The notion that it is climate change sceptics who have been buying influence looks pretty shabby when viewed in the context of Grantham's remarks. The world of climate change hysteria has numerous big political backers, like Thatcher, former US vice-president Al Gore, and current British prime minister Gordon Brown, who commissioned the Stern Review when he was chancellor of the exchequer. High-level figures in the upper echelons of many big firms - including fossil fuel companies such as Shell and BP that have faced so much criticism from greens - have declared that climate change is the number one issue facing humanity. Multibillionaire Richard Branson, airline boss and wannabe spaceline boss through Virgin Galactic, declared last month: `To my mind there is no greater or more immediate challenge than that posed by climate change.'

Then there are those whose wealth is inherited, like Zac Goldsmith - worth roughly œ300million - who publishes the Ecologist magazine, and David de Rothschild, a member of the super-rich banking family and author of the personal austerity guide, The Global Warming Survival Handbook (4). For a long time, the money and the influence have been on the side of the greens. Not the smelly, unwashed treehuggers, of course - posh though many of them are - but the ones walking the corridors of power in politics and business.

One greenie with influence who has been in the news rather a lot lately is the US treasury secretary, Henry Paulson.
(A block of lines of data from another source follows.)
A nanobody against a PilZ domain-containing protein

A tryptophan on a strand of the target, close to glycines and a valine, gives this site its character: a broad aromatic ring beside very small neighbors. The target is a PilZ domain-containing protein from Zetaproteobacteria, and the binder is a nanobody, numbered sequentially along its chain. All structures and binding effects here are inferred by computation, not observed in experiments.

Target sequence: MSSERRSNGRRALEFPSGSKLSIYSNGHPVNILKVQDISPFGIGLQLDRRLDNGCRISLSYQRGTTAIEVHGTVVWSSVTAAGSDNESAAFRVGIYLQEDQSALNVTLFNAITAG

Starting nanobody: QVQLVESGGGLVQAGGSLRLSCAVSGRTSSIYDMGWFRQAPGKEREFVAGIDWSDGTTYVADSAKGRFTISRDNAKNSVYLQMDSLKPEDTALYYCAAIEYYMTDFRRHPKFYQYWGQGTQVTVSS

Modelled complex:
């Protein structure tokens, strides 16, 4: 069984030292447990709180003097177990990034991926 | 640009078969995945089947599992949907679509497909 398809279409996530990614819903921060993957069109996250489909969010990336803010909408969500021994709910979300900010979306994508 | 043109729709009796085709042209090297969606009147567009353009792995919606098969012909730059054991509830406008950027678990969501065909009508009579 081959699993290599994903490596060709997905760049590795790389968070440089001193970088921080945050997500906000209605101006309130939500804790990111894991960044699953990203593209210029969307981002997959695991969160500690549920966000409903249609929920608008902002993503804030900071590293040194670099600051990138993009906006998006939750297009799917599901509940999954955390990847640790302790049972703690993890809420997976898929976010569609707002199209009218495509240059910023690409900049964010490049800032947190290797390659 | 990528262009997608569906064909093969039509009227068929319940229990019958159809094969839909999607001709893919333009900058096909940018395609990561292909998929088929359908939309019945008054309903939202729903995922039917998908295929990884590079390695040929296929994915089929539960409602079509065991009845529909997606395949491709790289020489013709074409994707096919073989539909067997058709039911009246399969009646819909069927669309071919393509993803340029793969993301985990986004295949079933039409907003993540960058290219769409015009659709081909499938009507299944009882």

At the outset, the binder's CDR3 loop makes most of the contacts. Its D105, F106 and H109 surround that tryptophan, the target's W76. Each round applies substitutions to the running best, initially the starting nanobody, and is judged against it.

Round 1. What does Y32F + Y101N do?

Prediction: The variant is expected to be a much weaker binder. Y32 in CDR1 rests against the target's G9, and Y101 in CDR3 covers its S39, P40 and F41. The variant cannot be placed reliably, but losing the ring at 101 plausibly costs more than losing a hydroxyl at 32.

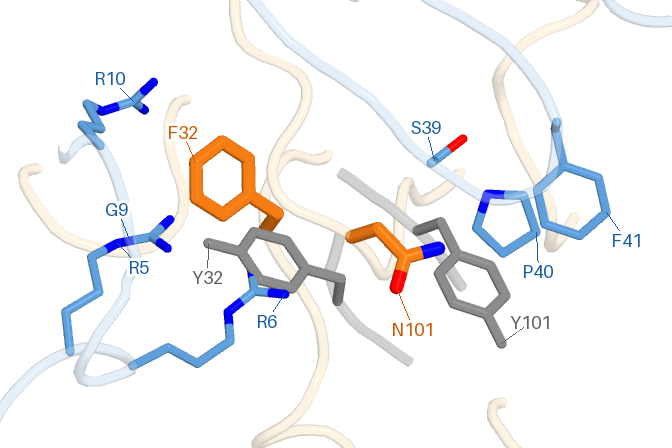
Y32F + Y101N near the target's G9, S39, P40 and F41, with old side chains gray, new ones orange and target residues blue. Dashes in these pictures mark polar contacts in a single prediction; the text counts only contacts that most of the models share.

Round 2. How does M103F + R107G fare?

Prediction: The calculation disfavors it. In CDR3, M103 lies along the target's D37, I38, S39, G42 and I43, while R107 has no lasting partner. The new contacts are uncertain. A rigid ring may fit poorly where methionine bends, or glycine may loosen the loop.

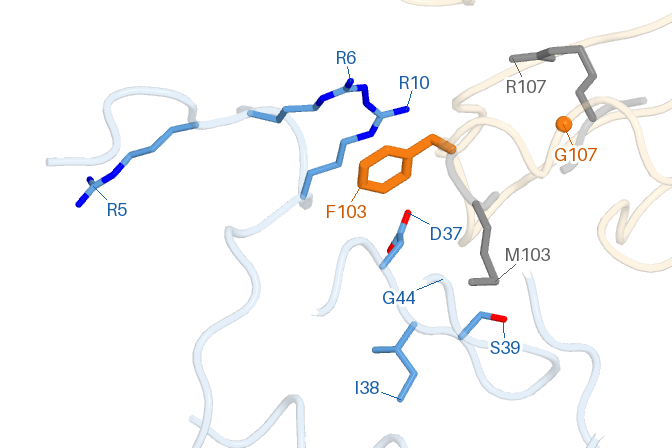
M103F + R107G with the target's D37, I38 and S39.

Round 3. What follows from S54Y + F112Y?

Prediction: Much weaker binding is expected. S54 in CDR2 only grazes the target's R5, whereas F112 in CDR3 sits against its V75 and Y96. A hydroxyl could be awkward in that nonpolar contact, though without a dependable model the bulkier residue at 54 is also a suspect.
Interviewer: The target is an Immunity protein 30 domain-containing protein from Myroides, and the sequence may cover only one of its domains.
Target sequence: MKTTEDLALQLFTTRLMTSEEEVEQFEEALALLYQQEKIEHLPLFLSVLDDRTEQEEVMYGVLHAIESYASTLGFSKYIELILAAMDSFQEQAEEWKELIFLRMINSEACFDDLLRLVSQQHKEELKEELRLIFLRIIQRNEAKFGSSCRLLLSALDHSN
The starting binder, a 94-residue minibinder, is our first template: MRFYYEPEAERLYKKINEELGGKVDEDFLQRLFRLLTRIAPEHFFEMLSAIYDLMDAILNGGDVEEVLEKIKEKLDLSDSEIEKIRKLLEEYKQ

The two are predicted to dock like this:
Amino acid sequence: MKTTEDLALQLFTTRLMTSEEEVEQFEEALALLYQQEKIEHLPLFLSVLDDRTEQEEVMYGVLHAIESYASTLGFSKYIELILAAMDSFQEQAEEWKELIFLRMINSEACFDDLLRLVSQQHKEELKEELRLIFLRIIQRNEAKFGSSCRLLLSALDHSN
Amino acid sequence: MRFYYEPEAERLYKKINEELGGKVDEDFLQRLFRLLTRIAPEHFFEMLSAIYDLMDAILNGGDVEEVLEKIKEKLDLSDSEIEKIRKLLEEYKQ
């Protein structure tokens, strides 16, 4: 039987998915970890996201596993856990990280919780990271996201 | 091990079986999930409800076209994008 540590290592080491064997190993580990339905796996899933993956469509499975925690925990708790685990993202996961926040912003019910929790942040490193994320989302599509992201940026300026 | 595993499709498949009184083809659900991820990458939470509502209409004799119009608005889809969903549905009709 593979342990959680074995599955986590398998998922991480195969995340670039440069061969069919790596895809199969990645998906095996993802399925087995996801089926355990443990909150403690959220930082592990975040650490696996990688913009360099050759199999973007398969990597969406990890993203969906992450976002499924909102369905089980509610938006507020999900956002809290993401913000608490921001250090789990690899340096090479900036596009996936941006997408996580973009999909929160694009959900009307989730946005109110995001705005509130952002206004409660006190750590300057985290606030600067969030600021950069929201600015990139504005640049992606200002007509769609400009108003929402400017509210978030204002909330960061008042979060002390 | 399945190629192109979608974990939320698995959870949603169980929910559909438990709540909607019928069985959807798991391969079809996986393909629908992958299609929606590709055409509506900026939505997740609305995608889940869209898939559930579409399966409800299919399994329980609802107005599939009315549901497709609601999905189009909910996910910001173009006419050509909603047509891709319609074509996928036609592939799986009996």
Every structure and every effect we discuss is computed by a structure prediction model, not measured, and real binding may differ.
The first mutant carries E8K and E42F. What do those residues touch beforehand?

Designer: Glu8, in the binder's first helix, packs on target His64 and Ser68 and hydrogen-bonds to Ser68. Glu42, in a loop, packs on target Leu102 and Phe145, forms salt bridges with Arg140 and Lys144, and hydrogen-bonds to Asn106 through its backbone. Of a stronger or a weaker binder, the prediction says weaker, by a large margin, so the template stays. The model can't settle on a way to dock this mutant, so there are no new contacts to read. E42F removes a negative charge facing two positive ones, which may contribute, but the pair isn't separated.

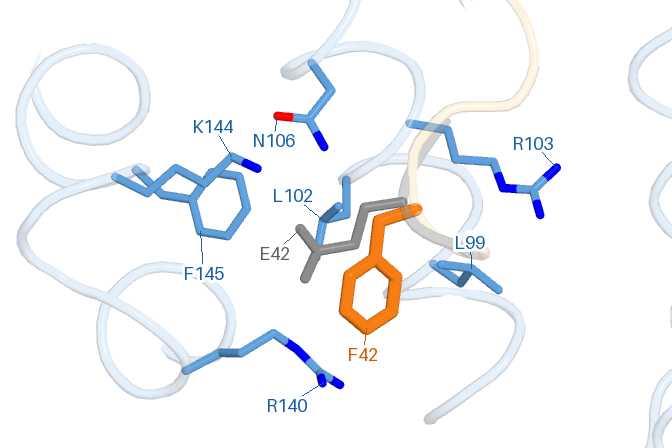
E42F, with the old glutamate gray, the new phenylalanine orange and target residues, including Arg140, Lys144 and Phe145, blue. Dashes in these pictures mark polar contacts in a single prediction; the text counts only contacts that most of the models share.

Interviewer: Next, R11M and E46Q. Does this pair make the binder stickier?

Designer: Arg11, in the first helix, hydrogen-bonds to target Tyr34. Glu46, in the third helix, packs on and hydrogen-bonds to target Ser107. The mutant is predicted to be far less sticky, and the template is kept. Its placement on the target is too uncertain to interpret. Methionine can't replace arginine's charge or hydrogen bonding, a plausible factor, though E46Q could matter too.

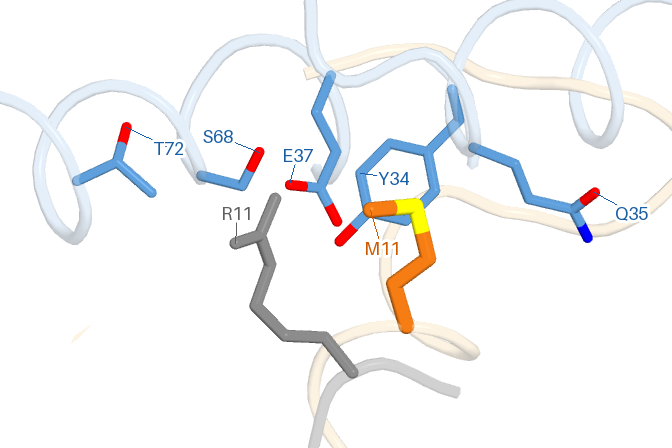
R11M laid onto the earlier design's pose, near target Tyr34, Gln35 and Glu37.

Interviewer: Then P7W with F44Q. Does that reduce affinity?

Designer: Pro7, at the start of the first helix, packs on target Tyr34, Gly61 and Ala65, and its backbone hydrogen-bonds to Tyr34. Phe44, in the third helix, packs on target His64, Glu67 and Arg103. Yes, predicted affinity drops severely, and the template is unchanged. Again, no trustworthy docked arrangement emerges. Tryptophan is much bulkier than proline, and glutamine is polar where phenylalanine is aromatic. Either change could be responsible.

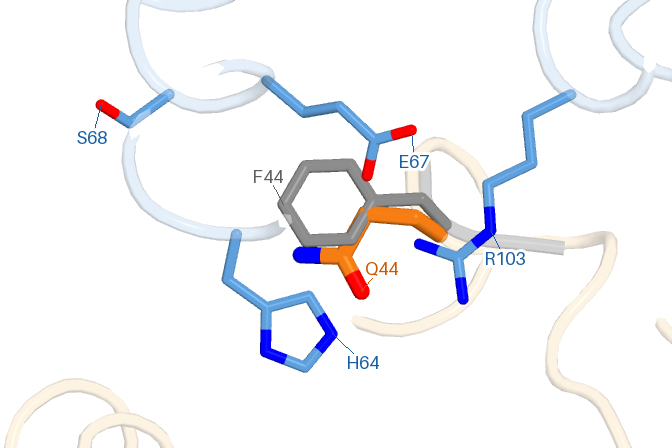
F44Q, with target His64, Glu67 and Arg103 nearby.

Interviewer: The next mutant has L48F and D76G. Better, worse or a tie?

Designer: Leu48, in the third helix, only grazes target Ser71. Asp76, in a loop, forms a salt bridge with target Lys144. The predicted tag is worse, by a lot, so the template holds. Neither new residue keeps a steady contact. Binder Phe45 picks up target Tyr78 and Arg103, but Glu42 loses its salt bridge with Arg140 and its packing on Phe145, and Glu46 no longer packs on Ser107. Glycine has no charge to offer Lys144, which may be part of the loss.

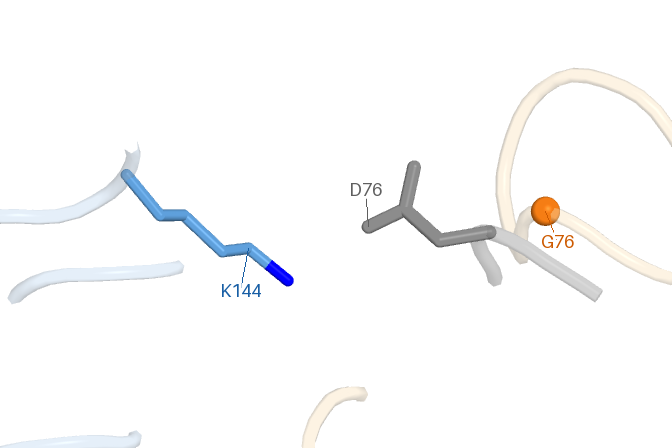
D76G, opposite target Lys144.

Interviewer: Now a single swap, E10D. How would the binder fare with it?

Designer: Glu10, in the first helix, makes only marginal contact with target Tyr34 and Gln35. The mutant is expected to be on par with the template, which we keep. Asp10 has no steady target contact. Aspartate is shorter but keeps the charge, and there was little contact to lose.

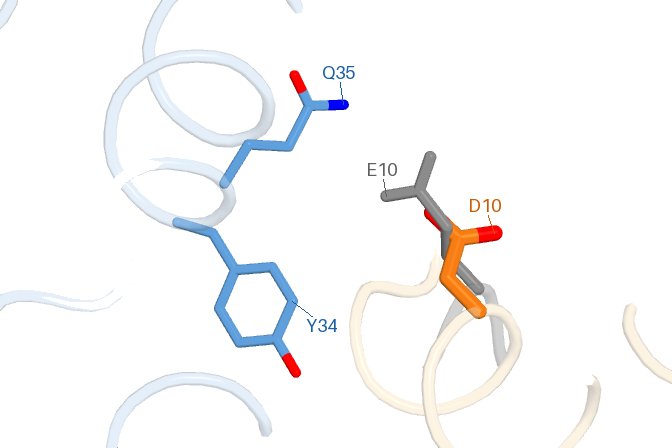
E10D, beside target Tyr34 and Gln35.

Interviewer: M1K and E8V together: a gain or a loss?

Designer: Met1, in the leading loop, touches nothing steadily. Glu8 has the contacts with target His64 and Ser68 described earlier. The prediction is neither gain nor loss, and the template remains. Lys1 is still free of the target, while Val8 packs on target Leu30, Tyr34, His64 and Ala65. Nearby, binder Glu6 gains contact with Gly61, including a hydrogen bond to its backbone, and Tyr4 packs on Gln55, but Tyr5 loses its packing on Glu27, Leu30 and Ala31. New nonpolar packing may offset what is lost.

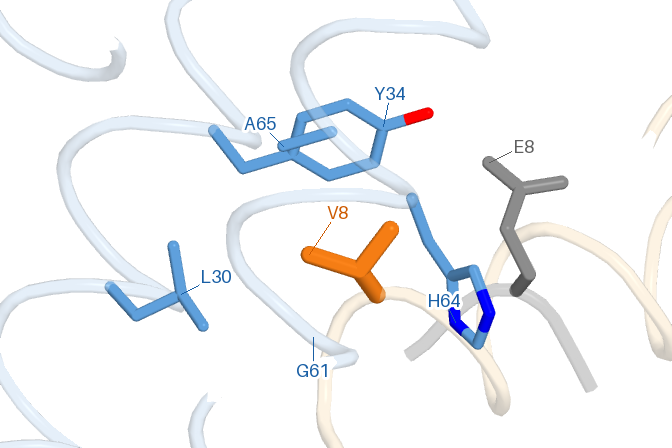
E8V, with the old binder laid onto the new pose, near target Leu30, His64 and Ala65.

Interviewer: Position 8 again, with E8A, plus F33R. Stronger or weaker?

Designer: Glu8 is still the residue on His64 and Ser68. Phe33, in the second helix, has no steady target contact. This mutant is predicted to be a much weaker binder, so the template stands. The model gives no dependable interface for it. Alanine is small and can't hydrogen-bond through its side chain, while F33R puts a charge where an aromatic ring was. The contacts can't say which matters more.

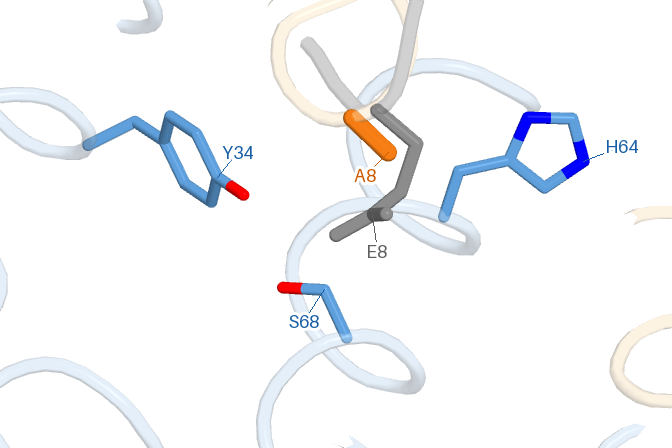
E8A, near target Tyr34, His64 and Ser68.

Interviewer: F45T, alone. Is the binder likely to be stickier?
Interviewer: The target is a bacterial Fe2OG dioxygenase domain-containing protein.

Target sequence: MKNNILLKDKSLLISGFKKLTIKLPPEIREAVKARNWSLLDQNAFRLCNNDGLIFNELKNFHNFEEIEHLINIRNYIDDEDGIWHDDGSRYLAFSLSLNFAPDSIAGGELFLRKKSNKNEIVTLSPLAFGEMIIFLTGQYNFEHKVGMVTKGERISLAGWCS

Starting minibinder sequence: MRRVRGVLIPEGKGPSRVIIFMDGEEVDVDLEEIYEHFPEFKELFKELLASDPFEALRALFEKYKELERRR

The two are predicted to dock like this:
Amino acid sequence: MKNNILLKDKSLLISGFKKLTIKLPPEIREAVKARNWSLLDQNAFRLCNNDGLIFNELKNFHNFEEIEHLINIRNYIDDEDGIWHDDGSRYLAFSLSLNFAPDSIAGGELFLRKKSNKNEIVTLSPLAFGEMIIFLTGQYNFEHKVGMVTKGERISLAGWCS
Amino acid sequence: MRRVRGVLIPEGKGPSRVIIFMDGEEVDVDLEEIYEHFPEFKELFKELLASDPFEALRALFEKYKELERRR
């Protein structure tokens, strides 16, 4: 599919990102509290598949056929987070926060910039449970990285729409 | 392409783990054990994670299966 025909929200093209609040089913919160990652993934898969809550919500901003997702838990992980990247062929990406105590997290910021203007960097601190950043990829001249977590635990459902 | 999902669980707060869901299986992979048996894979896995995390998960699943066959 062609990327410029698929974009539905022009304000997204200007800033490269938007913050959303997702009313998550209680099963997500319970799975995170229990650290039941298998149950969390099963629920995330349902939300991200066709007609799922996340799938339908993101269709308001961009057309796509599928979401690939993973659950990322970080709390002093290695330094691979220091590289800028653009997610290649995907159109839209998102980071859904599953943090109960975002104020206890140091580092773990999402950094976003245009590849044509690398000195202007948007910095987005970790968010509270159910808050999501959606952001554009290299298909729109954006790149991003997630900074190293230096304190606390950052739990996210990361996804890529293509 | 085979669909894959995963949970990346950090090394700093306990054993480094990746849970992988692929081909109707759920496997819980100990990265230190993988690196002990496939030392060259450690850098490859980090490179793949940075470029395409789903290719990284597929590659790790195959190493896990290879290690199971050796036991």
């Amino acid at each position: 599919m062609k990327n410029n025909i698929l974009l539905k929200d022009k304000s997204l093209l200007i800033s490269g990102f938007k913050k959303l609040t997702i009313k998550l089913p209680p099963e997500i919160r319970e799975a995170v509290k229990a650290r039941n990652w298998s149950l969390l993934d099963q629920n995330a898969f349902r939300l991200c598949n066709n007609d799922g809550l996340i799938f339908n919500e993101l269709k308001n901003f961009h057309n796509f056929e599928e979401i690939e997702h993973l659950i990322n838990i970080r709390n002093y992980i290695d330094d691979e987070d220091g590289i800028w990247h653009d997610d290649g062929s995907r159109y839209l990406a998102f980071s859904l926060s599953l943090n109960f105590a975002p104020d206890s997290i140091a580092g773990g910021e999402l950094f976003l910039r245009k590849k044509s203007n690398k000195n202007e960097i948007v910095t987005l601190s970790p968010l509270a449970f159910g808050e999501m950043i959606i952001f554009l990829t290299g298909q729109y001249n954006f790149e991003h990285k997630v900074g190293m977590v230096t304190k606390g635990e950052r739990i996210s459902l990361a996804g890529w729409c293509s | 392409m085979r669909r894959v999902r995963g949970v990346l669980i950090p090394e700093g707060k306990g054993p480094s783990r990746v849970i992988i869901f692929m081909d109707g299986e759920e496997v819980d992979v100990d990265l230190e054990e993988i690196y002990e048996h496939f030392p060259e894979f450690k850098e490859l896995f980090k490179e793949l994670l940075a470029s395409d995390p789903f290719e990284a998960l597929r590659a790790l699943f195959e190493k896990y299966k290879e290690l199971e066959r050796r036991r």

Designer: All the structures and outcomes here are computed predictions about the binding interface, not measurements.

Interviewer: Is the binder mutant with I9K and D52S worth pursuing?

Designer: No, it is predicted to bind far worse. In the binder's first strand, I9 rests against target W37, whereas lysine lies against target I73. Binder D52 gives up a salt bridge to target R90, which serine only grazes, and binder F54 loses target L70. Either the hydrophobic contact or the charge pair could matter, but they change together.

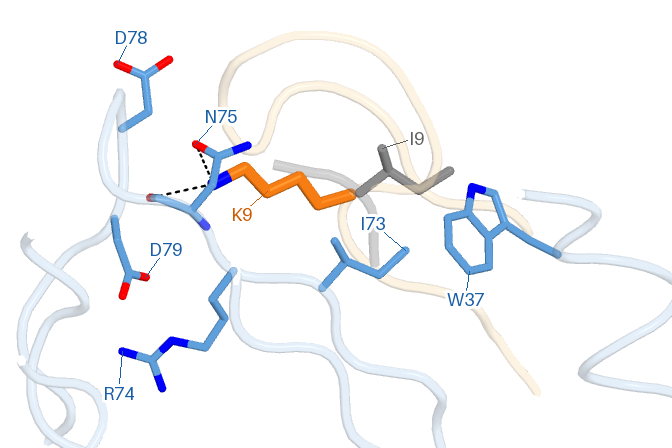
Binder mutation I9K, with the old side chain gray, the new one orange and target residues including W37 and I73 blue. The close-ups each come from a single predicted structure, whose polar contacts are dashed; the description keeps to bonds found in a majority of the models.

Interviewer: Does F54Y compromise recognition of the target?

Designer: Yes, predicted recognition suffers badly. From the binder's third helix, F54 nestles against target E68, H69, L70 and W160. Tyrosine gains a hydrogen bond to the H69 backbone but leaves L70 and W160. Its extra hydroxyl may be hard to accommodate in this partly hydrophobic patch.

The man in charge of saving the US banking system has apparently spent $100million of his personal wealth on environmental causes - with the whole lot, some $700million, promised to conservation when his body decides to `bail out' from this mortal coil (5). And Paulson is not only generous with his own cash: as boss of Goldman Sachs, he persuaded the board to hand over 680,000 acres of forest in Tierra del Fuego owned by the bank to the Wildlife Conservation Society, whose board of trustees includes Paulson's son, Merritt

It may not come as a shock to find that those involved heavily in the unproductive, if still important, sphere of finance should believe that there is little point to the human race. When you are a member of a strand of society that is widely regarded as parasitic on the rest, the notion that the whole of humanity is parasitical on the planet is not a huge intellectual leap. But once you have ruled out suicide as an option, you need some reason to keep going. `Saving the planet' has become a mission statement both for the pointlessly rich and the political class. As former UK chancellor Nigel Lawson noted in a talk at the LSE bookshop in July, people `want to believe there is more to life than everyday getting and spending' - and that includes the fabulously wealthy and the politically ambitious.

It's not just a matter of finding a worldview to provide a sense of purpose. In the midst of a financial crisis, some might argue that environmental concerns should be the last thing on our minds. But along with his blunt demand that Europeans must cut their per capita CO2 emissions by 80 per cent by 2050 (for Americans, he argued for a 90 per cent cut), Lord Stern also suggested on Monday night that perhaps the way out of the financial crisis was to embrace the environmental outlook. Renewable energy and energy conservation, green manufacturing and a low-carbon infrastructure could be just the ticket, he suggested, to boost the economy. Far from being anti-growth, he said, going green could be good for our wallets as well as our conscience.

It is certainly true that there are plenty of eco-entrepreneurs hoping to cash in on our fear of the future, doing everything from building windmills to trading carbon emission licences. But it seems unlikely that an emphasis on reducing the human impact on the planet, rather than expanding our capacity to generate wealth and provide for the billions of people living on next-to-nothing, could be in the interests of anyone but the new green elites. No wonder they're splashing the cash.